Novo Pacto de Estabilidade exige mil milhões de cortes só na despesa
Os ministros das Finanças da Europa estão a estudar uma maneira de cercar ainda mais a despesa pública, podendo vir a substituir a atual regra do saldo estrutural por um travão poderoso só sobre a despesa pública.
Se a proposta for aprovada, a consequência é que, em vez de os governos tentarem cumprir o Pacto de Estabilidade, aplicando pacotes que podem combinar medidas de corte na despesa mas também de aumentos de receita, ficarão circunscritos apenas a soluções do lado dos gastos.
Para Portugal, o cenário governativo agrava-se, o caminho fica ainda mais estreito.
De acordo com cálculos do DN/Dinheiro Vivo, com base em dados do governo e da própria Comissão Europeia, significa que, neste ano, por exemplo, em vez do ajustamento do défice estrutural (recomendação de julho de 2015, do Conselho Europeu) num valor equivalente a 0,6% do PIB potencial (cerca de mil milhões de euros através de um leque de medidas estruturais, permanentes, do lado da receita e da despesa), o governo teria de reduzir exatamente o mesmo, mas só com recurso aos gastos públicos.
É uma mudança de paradigma. A despesa passa a ficar indexada à taxa de crescimento do PIB potencial. Se o país tiver um potencial de crescimento baixo, os gastos públicos tendem a ser ainda mais penalizados. Pode ser visto como mais um esquema de incentivos para o país fazer reformas estruturais e o Estado sair ainda mais da economia.
Ontem, os ministros do Ecofin alegaram que a mudança é desejável porque a definição e a aplicação prática da regra do saldo estrutural é uma confusão.
A variável alvo, de acordo coma proposta, passa a ser uma rubrica chamada despesa estrutural primária, no fundo a despesa pública permanente, pois a rubrica total é expurgada de juros, da influência do ciclo económico nas variáveis orçamentais e das medidas temporárias e não recorrentes que afetem a despesa, diz o glossário do Conselho das Finanças Públicas, presidido por Teodora Cardoso.
O congénere irlandês, o Irish Fiscal Advisory Council, vai mais ao detalhe.
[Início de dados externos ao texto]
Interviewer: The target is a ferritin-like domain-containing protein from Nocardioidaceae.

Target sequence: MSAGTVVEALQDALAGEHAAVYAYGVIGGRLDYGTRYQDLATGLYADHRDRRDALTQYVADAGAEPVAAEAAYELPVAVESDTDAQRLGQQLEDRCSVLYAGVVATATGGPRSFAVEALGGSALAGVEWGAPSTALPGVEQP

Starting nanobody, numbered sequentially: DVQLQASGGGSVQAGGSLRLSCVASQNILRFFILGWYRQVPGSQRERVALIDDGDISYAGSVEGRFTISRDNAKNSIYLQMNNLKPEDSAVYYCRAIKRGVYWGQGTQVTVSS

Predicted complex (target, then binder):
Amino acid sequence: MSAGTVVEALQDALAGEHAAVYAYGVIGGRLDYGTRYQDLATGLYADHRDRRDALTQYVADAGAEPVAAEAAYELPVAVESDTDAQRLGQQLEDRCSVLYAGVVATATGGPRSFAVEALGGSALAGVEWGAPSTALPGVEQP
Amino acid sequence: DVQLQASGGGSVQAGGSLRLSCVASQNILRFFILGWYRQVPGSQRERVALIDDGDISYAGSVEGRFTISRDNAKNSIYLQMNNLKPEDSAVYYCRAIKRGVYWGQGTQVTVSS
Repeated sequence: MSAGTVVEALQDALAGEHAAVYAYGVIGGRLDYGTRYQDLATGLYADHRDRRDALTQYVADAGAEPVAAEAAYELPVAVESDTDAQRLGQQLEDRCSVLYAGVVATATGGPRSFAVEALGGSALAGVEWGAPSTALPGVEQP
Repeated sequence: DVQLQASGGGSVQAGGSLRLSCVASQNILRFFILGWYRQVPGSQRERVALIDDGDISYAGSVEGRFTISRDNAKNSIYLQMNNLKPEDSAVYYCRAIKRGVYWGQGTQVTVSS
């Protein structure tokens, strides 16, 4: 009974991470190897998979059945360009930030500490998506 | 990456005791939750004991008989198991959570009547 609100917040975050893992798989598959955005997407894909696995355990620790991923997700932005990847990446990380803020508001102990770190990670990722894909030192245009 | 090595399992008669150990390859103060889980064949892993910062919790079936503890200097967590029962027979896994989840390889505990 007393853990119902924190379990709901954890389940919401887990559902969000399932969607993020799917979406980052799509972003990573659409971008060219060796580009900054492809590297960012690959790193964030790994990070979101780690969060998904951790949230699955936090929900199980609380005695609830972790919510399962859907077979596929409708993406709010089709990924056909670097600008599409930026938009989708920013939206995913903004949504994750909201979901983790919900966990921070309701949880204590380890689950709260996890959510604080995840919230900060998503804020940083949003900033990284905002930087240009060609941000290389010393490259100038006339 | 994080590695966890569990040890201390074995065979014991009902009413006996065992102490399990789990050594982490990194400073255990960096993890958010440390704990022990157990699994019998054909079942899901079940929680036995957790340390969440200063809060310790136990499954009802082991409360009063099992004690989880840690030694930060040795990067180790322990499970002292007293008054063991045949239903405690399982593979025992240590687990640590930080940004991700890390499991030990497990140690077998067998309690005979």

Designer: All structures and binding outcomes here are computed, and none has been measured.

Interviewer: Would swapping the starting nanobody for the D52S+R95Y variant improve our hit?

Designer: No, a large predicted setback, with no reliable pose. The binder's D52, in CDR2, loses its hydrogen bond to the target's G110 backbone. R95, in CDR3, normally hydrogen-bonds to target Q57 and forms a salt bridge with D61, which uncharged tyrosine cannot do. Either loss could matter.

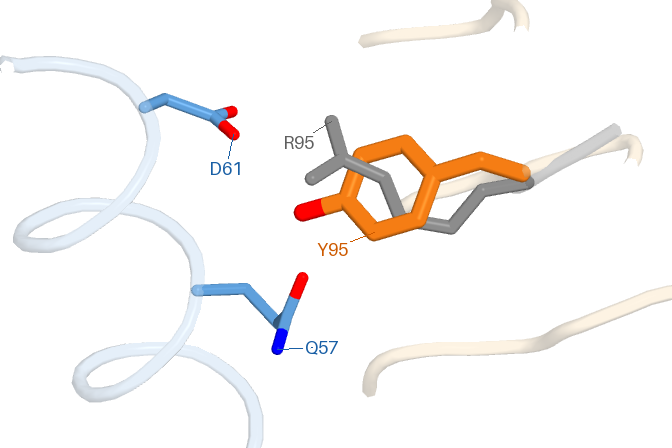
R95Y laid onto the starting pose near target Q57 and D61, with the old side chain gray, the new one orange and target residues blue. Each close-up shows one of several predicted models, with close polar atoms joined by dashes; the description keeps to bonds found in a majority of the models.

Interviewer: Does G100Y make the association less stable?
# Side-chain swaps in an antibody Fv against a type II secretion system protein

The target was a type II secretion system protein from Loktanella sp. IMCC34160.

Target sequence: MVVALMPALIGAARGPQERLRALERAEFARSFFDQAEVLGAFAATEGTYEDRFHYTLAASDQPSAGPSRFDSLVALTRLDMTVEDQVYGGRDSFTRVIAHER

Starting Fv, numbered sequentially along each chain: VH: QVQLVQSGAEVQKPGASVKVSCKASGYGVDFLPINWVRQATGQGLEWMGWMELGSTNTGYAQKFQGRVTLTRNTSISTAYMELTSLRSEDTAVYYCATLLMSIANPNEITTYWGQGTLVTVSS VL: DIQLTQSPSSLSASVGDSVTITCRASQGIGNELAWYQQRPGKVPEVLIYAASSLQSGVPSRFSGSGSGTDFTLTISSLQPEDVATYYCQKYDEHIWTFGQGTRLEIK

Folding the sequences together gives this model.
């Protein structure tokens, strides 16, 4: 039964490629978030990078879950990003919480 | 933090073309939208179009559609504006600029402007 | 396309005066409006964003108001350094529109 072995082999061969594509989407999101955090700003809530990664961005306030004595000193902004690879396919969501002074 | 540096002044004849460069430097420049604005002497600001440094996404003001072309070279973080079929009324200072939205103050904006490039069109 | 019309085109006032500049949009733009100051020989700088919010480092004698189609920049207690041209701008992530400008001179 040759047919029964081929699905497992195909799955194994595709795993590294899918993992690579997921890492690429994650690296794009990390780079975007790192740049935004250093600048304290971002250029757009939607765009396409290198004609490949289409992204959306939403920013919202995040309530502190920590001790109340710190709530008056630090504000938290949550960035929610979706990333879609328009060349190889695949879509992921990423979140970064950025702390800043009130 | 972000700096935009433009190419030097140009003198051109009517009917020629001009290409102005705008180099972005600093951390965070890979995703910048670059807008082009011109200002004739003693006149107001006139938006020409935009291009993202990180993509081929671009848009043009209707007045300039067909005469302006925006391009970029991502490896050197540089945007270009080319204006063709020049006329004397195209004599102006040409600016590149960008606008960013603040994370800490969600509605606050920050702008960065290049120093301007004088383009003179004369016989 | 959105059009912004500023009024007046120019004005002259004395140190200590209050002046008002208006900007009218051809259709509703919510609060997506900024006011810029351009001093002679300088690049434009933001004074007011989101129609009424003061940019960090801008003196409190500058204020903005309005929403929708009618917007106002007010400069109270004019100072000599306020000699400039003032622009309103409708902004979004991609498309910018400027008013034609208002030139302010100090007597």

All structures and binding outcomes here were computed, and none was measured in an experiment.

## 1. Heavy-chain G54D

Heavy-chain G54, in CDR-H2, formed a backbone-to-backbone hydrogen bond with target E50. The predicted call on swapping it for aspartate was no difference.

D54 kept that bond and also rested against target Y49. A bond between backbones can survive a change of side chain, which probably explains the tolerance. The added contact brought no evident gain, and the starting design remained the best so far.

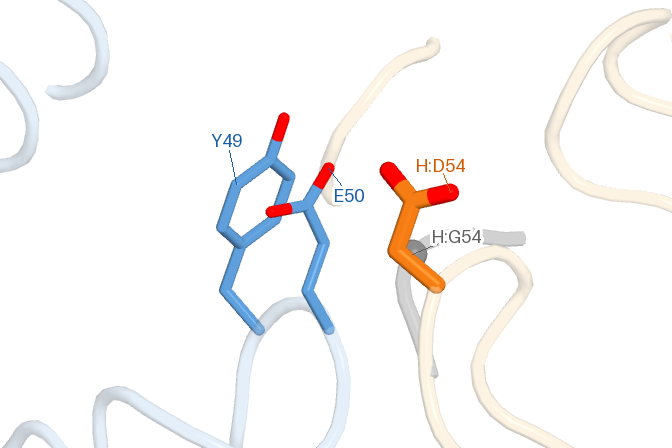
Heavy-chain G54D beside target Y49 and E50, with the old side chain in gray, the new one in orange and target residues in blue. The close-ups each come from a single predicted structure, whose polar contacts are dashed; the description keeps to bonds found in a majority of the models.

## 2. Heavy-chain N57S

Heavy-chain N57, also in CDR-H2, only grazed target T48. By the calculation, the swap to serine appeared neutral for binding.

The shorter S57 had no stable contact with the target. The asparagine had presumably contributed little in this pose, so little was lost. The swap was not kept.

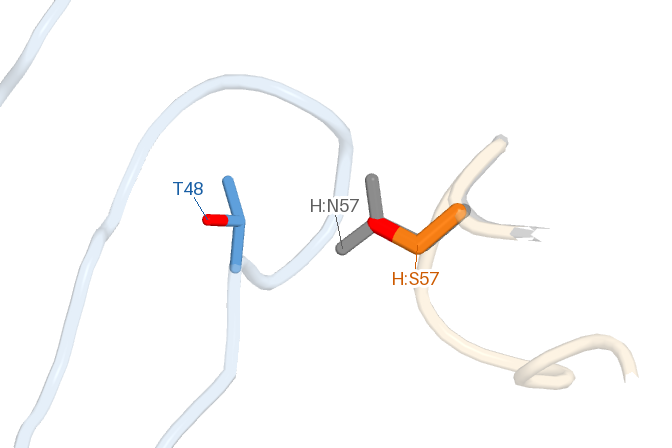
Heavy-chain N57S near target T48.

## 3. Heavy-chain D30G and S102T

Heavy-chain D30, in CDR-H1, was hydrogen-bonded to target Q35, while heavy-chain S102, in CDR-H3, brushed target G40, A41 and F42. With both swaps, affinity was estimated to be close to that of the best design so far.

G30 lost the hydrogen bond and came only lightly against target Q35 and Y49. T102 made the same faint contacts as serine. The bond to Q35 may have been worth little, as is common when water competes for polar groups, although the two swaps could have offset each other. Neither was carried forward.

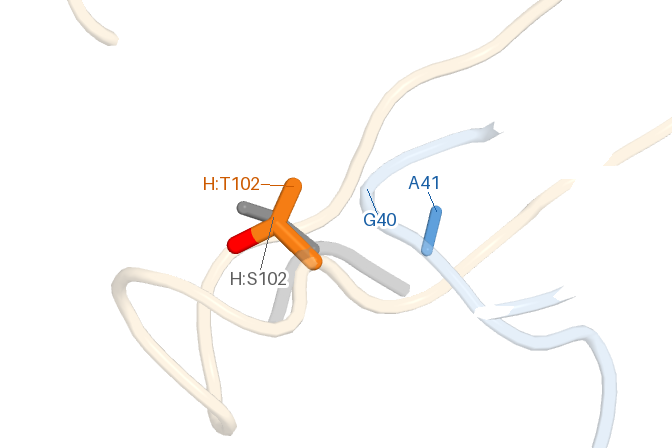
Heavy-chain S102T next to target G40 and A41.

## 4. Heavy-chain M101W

Num estudo que fez sobre o tema, explica que se deve "excluir do total a despesa em juros, os gastos cíclicos com desemprego e programa cofinanciados pela União Europeia". No fundo é uma forma de não penalizar o governo quando este tem de enfrentar picos de desemprego (como acontece durante as crises e recessões) ou quando precisa de investir para agarrar e aproveitar fundos europeus. Fora isto e os juros, tudo passará a ser travado caso a economia seja fraca. Bruxelas não reflete sobre os possíveis círculos viciosos sobre a saúde económica que daqui advenham.
Na avaliação ao Programa de Estabilidade português do ano passado, a Comissão Europeia já aflorava o assunto. Na sequência de muitos e intricados cálculos, Bruxelas concluiu que a tal despesa pública primária, que em Portugal, neste ano, ronda os 41,2% do PIB potencial (cerca de 72,9 mil milhões de euros), teria de cair 1,5% porque o potencial da economia é fraco e porque o país continua longe do objetivo de médio prazo no saldo estrutural (tem de chegar a pelo menos 0,5% de défice em 2020). Dá o tal corte de 1,1 mil milhões de euros.
A história de um pacto
Resumindo. No início era o limite de 3% ao défice público (nominal) e de 60% na dívida. Assim foi desde 1997. Depois, em 2011, o enfoque passou para o défice estrutural, mas pelos vistos não irá ficar por aqui.
Na conferência de imprensa que decorreu ontem em Amesterdão, no final dos dois dias de Eurogrupo/Ecofin, Jeroen Dijsselbloem, o ministro das Finanças holandês e presidente do Eurogrupo, explicou que os governantes discutiram "os indicadores que avaliam o cumprimento do pacto", tendo reconhecido que regra do saldo estrutural - que obriga a aumentar esse saldo à razão de 0,5% do PIB potencial ao ano até chegar ao objetivo de médio prazo (no mínimo um défice estrutural de 0,5% ao fim de cinco anos) - é muito complexa e volátil, dificultando a sua aplicação e avaliação. O PIB potencial está sempre a mudar, por exemplo.
"Houve um acordo geral de que precisamos de um indicador que expurgue todos os elementos cíclicos e pontuais, mas de preferência que seja mais estável e não esteja sempre a mudar e de que nós podemos colocar mais ênfase em indicadores que os ministros das Finanças possam realmente e diretamente influenciar", afirmou Dijsselbloem.
O travão da despesa até já existe no pacto. A questão agora é fazer dele a principal referência. O debate e os estudos prosseguirão, havendo mais novidades no terceiro trimestre deste ano.